Exercise:
Reproduce the records below exactly, but only between the lines holding "## CDR2 over the target's L11" and "T52K beside the", inclusive.

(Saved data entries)
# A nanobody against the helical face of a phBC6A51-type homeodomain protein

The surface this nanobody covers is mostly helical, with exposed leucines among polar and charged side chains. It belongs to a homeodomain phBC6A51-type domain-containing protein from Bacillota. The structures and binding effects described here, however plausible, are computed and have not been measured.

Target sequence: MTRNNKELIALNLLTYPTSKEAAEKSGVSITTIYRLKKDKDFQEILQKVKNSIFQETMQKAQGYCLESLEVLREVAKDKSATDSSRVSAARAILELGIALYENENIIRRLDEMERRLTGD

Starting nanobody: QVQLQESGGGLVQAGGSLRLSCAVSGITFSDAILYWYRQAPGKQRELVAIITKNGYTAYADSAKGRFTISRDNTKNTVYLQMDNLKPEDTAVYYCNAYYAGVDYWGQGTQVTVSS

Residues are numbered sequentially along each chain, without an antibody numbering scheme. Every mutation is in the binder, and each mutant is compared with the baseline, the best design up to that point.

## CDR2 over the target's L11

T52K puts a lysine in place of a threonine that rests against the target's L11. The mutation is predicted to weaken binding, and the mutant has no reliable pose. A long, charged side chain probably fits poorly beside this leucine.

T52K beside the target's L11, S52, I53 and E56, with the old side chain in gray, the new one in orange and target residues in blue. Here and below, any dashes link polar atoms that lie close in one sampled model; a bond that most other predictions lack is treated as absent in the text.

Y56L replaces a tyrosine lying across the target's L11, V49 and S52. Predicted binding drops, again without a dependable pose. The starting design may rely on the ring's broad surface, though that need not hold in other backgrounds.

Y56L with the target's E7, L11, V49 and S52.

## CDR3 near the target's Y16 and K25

Answer space:
## CDR2 over the target's L11

T52K puts a lysine in place of a threonine that rests against the target's L11. The mutation is predicted to weaken binding, and the mutant has no reliable pose. A long, charged side chain probably fits poorly beside this leucine.

T52K beside the target's L11, S52, I53 and E56, with the old side chain in gray, the new one in orange and target residues in blue. Here and below, any dashes link polar atoms that lie close in one sampled model; a bond that most other predictions lack is treated as absent in the text.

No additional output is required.